Obituari: Selamat Jalan Kristo Embu, Sahabat Kata dan Kebenaran

oleh -1454 Dilihat
banner 468x60

Komunitas pers Nusa Tenggara Timur berduka. Kristo Embu, —wartawan senior sekaligus Pemimpin Redaksi Harian Timor Ekspres (Timex)—meninggal dunia di Maumere pada Rabu, 28 Agustus 2025. Kepergian pria yang akrab disapa Ito ini bukan sekadar kehilangan bagi dunia jurnalisme, tetapi juga bagi dunia literasi, komunitas sosial, serta lingkar persahabatan yang telah ia rajut sepanjang hidupnya.

Kristo lahir dan besar di Maumere, membawa semangat khas putra daerah yang gigih dan rendah hati. Selepas SMA, ia menempuh pendidikan di Fakultas Peternakan Universitas Nusa Cendana (Undana) Kupang. Meski secara akademis ia bukan berasal dari jurusan komunikasi atau jurnalistik, passion menulis dan keterlibatannya dalam organisasi Perhimpunan Mahasiswa Katolik Republik Indonesia (PMKRI) Cabang Kupang Santu Fransiskus Xaverius mempertemukannya dengan dunia pers.

Sejak awal 2000-an, ia sudah akrab dengan catatan, liputan dan wawancara. Sebuah foto lawas dari tahun 2005 menunjukkan Kristo muda tengah serius mencatat pernyataan seorang narasumber—sebuah tanda bahwa dunia media sudah menjadi panggilannya bahkan sejak bangku kuliah. Dari aktivitas kemahasiswaan, ia belajar banyak hal: disiplin, kepekaan sosial dan kemampuan membaca realitas dengan kritis. Semua itu kemudian menjadi bekal penting dalam karier jurnalistiknya.

Kristo bergabung dengan Harian Timor Ekspres (grup Jawa Pos) tak lama setelah lulus kuliah. Di redaksi, ia menapaki jalan dari reporter lapangan, penulis berita harian, hingga menjadi salah satu penulis opini yang kerap ditunggu pembaca. Tulisan-tulisannya bukan sekadar informatif, tetapi juga reflektif—mengajak pembaca berpikir lebih dalam.

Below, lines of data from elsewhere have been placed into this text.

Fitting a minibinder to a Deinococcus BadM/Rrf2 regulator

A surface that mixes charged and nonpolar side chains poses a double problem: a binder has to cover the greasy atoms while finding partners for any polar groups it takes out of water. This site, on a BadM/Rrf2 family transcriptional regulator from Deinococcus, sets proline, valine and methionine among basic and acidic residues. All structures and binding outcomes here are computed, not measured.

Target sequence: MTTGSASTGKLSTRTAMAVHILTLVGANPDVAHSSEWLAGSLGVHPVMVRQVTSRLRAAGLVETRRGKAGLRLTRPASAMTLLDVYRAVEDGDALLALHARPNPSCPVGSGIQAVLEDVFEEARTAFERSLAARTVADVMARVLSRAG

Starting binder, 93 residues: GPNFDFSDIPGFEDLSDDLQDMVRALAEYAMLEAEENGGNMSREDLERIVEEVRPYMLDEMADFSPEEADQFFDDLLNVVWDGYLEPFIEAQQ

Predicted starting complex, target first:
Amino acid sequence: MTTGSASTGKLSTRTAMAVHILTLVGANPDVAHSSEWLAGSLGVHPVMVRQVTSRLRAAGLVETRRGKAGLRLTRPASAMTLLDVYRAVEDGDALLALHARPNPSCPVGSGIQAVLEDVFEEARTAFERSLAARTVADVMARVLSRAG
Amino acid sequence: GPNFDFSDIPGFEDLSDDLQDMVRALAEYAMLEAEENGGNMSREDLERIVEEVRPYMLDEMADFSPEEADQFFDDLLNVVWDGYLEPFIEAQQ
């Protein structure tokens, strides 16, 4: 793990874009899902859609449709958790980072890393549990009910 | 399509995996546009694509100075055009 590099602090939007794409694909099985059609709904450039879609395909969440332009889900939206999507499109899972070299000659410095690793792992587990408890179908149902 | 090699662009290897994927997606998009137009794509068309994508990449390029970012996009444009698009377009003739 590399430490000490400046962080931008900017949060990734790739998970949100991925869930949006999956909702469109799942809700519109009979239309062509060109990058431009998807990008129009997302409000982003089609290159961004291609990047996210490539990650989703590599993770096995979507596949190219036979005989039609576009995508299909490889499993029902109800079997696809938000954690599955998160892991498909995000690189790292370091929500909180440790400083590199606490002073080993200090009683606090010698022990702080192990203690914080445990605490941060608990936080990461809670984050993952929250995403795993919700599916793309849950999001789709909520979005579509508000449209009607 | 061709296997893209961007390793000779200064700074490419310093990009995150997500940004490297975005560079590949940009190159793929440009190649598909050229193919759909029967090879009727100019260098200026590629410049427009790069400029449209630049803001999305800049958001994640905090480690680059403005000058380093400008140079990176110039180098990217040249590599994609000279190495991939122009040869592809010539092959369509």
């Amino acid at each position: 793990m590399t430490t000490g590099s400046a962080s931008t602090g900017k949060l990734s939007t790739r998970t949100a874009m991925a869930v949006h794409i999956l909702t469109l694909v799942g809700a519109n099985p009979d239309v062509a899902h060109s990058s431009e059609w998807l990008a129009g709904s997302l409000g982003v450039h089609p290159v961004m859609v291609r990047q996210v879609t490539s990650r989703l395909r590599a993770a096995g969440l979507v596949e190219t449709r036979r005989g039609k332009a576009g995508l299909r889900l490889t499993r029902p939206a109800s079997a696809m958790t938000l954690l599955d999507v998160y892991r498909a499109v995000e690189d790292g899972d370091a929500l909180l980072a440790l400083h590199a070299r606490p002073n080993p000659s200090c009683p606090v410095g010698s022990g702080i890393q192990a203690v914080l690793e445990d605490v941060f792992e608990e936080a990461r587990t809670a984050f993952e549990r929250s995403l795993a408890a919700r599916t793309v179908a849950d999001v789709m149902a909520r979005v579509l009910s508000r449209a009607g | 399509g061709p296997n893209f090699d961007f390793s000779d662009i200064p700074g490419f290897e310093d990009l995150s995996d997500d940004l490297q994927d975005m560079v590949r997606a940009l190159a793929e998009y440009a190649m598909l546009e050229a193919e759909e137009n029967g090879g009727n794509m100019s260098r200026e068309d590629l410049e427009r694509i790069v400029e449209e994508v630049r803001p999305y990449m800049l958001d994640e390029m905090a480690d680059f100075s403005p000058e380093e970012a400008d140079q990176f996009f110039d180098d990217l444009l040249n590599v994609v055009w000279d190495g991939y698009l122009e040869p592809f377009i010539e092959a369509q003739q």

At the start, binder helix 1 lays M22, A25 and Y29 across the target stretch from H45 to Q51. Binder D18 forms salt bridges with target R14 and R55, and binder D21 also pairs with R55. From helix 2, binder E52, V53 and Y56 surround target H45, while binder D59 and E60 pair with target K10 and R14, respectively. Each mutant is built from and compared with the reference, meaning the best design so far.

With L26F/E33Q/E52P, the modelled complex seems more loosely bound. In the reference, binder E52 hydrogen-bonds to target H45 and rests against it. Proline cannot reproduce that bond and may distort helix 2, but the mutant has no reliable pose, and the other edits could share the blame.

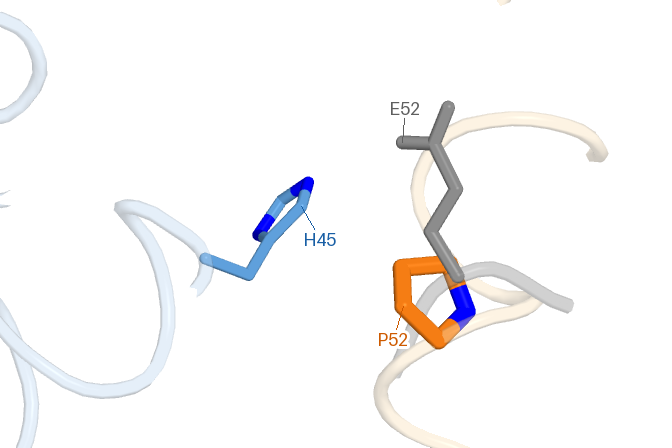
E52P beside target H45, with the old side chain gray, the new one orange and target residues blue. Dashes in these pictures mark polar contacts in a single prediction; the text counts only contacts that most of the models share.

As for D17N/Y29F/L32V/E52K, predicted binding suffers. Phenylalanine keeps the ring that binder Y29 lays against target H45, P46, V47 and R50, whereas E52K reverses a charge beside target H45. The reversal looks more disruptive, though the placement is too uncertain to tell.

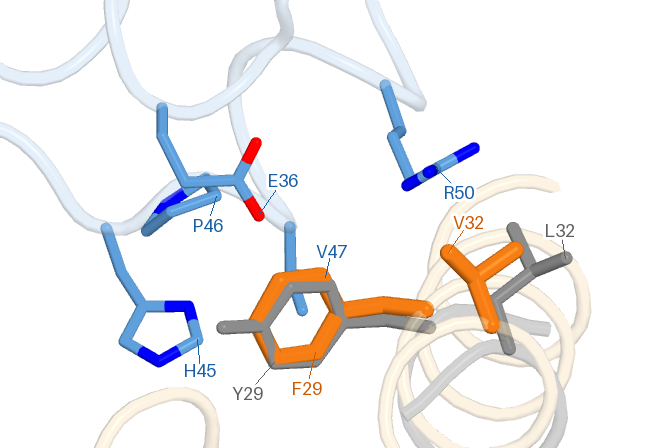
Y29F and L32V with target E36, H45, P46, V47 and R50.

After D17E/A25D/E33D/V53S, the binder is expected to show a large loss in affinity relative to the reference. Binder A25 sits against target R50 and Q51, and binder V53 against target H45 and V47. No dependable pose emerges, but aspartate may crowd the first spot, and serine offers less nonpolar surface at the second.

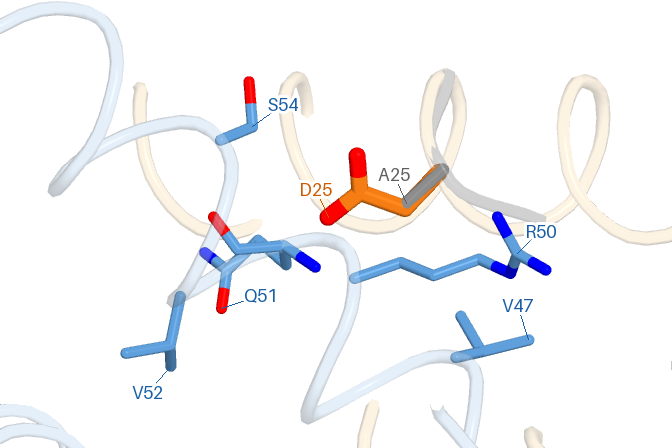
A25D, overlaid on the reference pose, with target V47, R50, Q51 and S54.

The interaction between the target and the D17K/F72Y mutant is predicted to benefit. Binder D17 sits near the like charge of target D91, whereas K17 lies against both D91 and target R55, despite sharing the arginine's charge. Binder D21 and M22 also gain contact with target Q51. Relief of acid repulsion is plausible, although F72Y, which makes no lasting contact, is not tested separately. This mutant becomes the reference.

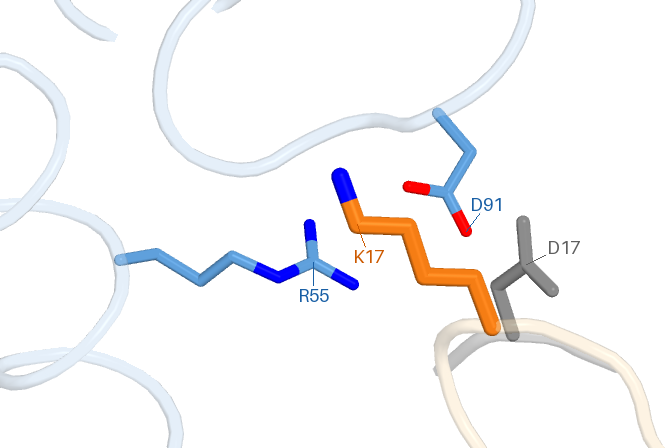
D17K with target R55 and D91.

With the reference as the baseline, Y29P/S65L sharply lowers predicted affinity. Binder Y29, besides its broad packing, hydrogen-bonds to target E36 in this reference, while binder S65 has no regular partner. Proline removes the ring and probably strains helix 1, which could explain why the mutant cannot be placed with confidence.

Salah satu karyanya yang masih dikenang adalah catatan analisis Piala Dunia 2018 berjudul “Perang Bintang Generasi Emas.” Di situ, Kristo tidak hanya melaporkan fakta pertandingan, tetapi juga membedah fenomena sepakbola dengan pendekatan sosial dan historis. Ia menghubungkan dinamika lapangan hijau dengan konteks kebangsaan, bahkan menyinggung peran generasi baru dan bagaimana bangsa belajar dari momentum olahraga. Inilah ciri khasnya: tajam, tetapi tetap populer; kritis, tetapi tetap akrab dengan pembaca awam.

Dedikasinya membuat ia dipercaya menjadi Pemimpin Redaksi Timex. Dalam posisi ini, Kristo tidak sekadar mengatur arus berita, tetapi juga menjaga marwah jurnalisme. Ia memberi ruang bagi jurnalis muda, mendorong keberanian menulis, sekaligus menekankan pentingnya integritas di tengah tekanan kepentingan politik maupun bisnis.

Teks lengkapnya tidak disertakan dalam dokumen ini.